Tunisian Prime Minister Habib Essid said he would telephone British counterpart David Cameron on Friday to respond to his government’s advice that the North African nation was unsafe for holidays.
Tunisian Prime Minister Habib Essid said he would telephone British counterpart David Cameron on Friday to respond to his government's advice that the North African nation was unsafe for holidays.
The Foreign Office guidance issued on Thursday evening forced British tour operators to halt all holidays to Tunisia in a massive blow to a key sector of its economy.
"We will ring the British prime minister to tell him we have done everything we can to protect all British interests and those of others countries -- that's out duty," Esebsi told a late-night session of parliament.

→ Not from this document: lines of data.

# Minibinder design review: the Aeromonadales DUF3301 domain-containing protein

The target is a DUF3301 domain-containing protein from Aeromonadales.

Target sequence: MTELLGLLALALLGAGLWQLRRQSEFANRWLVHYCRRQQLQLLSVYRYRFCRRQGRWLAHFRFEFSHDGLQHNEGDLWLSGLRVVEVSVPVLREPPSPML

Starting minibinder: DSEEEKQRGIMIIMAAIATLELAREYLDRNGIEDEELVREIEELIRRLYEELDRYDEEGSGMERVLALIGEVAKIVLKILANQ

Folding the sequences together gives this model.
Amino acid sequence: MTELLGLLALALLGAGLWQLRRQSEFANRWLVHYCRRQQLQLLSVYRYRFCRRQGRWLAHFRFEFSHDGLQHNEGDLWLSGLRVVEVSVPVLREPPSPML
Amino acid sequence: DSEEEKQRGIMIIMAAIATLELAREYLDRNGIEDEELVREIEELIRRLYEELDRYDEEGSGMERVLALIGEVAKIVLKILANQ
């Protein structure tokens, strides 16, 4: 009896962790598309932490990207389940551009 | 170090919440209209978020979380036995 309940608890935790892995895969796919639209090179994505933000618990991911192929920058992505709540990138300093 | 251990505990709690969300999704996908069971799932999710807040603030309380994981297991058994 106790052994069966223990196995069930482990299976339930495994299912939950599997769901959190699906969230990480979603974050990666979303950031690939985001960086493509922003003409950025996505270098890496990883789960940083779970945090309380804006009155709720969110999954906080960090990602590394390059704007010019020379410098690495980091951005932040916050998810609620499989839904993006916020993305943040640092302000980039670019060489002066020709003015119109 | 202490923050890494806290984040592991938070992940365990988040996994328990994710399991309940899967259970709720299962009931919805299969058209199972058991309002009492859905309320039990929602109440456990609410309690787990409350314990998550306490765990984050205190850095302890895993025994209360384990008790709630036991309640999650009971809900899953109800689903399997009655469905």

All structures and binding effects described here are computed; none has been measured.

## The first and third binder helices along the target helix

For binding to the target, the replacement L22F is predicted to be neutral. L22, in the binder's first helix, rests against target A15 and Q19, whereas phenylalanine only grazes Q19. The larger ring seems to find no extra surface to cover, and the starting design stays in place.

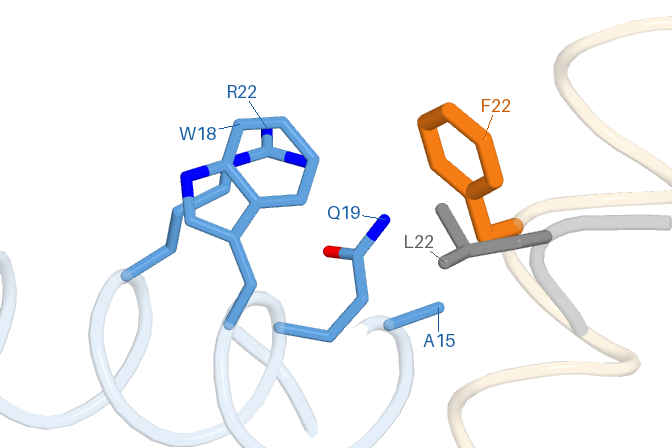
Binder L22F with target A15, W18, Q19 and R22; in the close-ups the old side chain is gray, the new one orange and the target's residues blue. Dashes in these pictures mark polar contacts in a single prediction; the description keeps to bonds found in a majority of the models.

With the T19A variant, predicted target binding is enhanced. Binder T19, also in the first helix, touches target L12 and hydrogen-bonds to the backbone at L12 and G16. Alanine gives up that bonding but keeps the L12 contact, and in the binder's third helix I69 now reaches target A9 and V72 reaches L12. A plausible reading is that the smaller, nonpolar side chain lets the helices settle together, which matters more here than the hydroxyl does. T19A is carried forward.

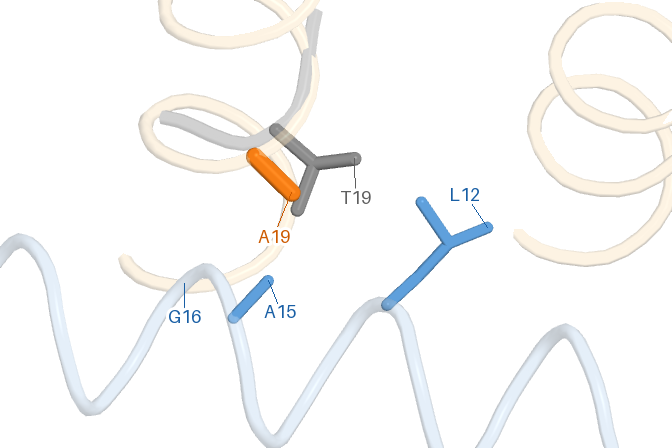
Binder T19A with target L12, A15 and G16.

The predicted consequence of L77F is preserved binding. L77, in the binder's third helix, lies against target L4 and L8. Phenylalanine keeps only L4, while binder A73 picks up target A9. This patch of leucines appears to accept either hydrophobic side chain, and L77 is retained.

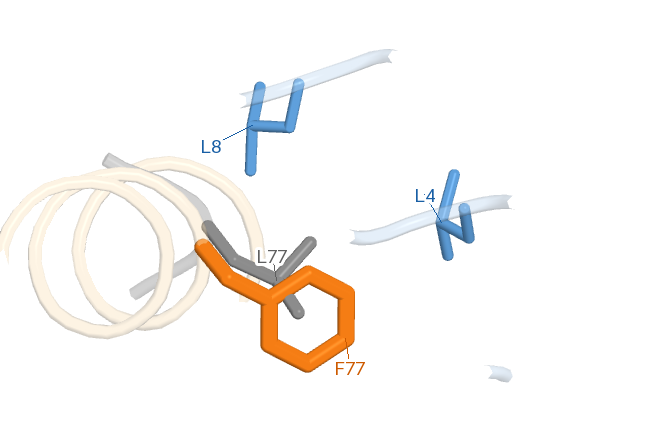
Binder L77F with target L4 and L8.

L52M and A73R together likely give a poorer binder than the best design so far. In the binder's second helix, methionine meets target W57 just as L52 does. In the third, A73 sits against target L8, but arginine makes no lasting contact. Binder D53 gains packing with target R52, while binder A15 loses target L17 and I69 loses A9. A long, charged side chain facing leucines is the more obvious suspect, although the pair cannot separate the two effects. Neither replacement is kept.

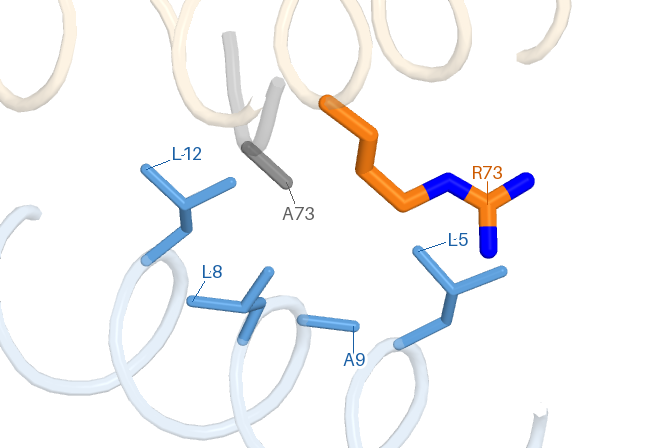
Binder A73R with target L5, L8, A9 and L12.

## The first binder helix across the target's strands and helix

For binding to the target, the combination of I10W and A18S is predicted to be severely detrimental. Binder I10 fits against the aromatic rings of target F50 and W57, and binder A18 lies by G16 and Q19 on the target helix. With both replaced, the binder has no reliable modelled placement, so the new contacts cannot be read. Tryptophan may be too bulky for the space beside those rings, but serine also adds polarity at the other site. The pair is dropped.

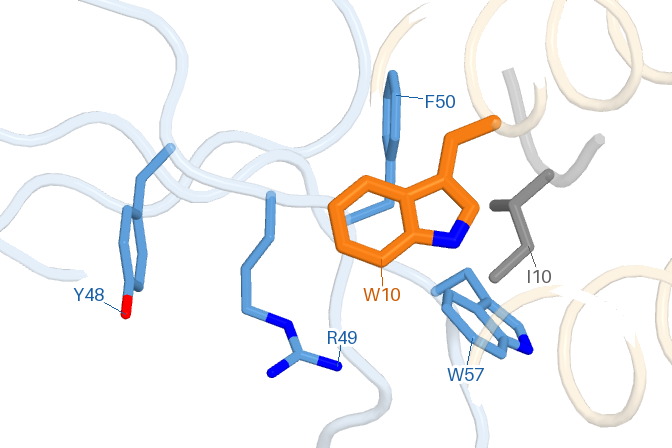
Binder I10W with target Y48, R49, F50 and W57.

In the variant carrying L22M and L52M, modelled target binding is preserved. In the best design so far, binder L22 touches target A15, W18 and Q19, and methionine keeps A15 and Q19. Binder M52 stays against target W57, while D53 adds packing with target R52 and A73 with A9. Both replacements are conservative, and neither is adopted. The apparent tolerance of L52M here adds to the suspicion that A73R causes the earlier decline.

"Britain is free to take whatever decision it likes -- it's a sovereign country -- but we too are a sovereign country and we have a position to take."
Essid did not elaborate on what that position might be but he told lawmakers that the British decision would "have repercussions."
Tunisia has brought in a raft of new security measures, including arming tourist police, since a Takfiri gunman killed 38 foreign holidaymakers, 30 of them Britons, at the beach resort of Port El Kantaoui on June 26.
But the Foreign Office said it did not believe they provided "adequate protection" and advised against all but essential travel.
Within minutes of the advice, tour operators Thomson and First Choice said they had cancelled all flights to Tunisia for the rest of the season, until October 31.
Britain's largest travel association, ABTA, said the 3,000 or so British tourists currently in Tunisia would be flown home as soon as possible.